Repeat the entire listing exactly as written.

****

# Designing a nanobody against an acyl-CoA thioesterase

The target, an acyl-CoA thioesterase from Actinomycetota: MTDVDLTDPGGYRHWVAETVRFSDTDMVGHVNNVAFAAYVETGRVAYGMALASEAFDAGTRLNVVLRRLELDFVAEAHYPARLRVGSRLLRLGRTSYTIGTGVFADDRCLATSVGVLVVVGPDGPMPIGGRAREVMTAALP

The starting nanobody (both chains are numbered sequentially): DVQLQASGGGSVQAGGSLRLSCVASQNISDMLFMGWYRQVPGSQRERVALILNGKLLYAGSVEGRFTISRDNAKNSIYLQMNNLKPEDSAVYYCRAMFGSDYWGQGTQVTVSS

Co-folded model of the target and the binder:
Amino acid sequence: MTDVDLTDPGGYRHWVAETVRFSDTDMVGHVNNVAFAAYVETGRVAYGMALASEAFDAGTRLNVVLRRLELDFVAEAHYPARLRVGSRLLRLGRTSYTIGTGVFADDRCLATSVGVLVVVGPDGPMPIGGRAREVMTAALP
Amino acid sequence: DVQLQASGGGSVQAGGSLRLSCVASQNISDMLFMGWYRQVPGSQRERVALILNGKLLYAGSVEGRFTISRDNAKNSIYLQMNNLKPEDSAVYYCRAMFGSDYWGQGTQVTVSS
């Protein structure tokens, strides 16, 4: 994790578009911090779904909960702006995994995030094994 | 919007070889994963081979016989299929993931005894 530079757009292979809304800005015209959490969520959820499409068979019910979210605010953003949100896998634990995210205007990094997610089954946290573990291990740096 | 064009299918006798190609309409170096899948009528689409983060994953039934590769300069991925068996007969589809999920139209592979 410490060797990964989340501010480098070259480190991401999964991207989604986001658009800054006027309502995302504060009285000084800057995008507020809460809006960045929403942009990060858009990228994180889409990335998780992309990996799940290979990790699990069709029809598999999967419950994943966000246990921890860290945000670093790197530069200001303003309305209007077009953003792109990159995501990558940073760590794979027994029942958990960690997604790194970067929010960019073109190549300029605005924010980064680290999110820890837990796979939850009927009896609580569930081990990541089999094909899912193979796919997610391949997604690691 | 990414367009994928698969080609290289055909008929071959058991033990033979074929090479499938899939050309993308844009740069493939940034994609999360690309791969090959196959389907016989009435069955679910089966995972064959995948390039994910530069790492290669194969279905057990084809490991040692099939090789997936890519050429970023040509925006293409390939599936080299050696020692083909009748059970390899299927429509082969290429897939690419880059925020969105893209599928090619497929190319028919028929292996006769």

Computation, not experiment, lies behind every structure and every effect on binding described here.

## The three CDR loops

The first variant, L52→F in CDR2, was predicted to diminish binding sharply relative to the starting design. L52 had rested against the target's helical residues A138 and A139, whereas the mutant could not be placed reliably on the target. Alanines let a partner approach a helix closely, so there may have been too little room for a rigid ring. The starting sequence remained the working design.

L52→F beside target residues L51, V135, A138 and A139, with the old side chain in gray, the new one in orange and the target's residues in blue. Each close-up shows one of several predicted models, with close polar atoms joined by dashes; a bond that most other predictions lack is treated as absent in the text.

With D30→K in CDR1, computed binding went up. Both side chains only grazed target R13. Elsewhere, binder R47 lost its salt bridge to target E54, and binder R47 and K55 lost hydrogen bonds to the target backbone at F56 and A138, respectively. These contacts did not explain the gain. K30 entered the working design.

****

**WRITTEN ANSWER:**
# Designing a nanobody against an acyl-CoA thioesterase

The target, an acyl-CoA thioesterase from Actinomycetota: MTDVDLTDPGGYRHWVAETVRFSDTDMVGHVNNVAFAAYVETGRVAYGMALASEAFDAGTRLNVVLRRLELDFVAEAHYPARLRVGSRLLRLGRTSYTIGTGVFADDRCLATSVGVLVVVGPDGPMPIGGRAREVMTAALP

The starting nanobody (both chains are numbered sequentially): DVQLQASGGGSVQAGGSLRLSCVASQNISDMLFMGWYRQVPGSQRERVALILNGKLLYAGSVEGRFTISRDNAKNSIYLQMNNLKPEDSAVYYCRAMFGSDYWGQGTQVTVSS

Co-folded model of the target and the binder:
Amino acid sequence: MTDVDLTDPGGYRHWVAETVRFSDTDMVGHVNNVAFAAYVETGRVAYGMALASEAFDAGTRLNVVLRRLELDFVAEAHYPARLRVGSRLLRLGRTSYTIGTGVFADDRCLATSVGVLVVVGPDGPMPIGGRAREVMTAALP
Amino acid sequence: DVQLQASGGGSVQAGGSLRLSCVASQNISDMLFMGWYRQVPGSQRERVALILNGKLLYAGSVEGRFTISRDNAKNSIYLQMNNLKPEDSAVYYCRAMFGSDYWGQGTQVTVSS
């Protein structure tokens, strides 16, 4: 994790578009911090779904909960702006995994995030094994 | 919007070889994963081979016989299929993931005894 530079757009292979809304800005015209959490969520959820499409068979019910979210605010953003949100896998634990995210205007990094997610089954946290573990291990740096 | 064009299918006798190609309409170096899948009528689409983060994953039934590769300069991925068996007969589809999920139209592979 410490060797990964989340501010480098070259480190991401999964991207989604986001658009800054006027309502995302504060009285000084800057995008507020809460809006960045929403942009990060858009990228994180889409990335998780992309990996799940290979990790699990069709029809598999999967419950994943966000246990921890860290945000670093790197530069200001303003309305209007077009953003792109990159995501990558940073760590794979027994029942958990960690997604790194970067929010960019073109190549300029605005924010980064680290999110820890837990796979939850009927009896609580569930081990990541089999094909899912193979796919997610391949997604690691 | 990414367009994928698969080609290289055909008929071959058991033990033979074929090479499938899939050309993308844009740069493939940034994609999360690309791969090959196959389907016989009435069955679910089966995972064959995948390039994910530069790492290669194969279905057990084809490991040692099939090789997936890519050429970023040509925006293409390939599936080299050696020692083909009748059970390899299927429509082969290429897939690419880059925020969105893209599928090619497929190319028919028929292996006769």

Computation, not experiment, lies behind every structure and every effect on binding described here.

## The three CDR loops

The first variant, L52→F in CDR2, was predicted to diminish binding sharply relative to the starting design. L52 had rested against the target's helical residues A138 and A139, whereas the mutant could not be placed reliably on the target. Alanines let a partner approach a helix closely, so there may have been too little room for a rigid ring. The starting sequence remained the working design.

L52→F beside target residues L51, V135, A138 and A139, with the old side chain in gray, the new one in orange and the target's residues in blue. Each close-up shows one of several predicted models, with close polar atoms joined by dashes; a bond that most other predictions lack is treated as absent in the text.

With D30→K in CDR1, computed binding went up. Both side chains only grazed target R13. Elsewhere, binder R47 lost its salt bridge to target E54, and binder R47 and K55 lost hydrogen bonds to the target backbone at F56 and A138, respectively. These contacts did not explain the gain. K30 entered the working design.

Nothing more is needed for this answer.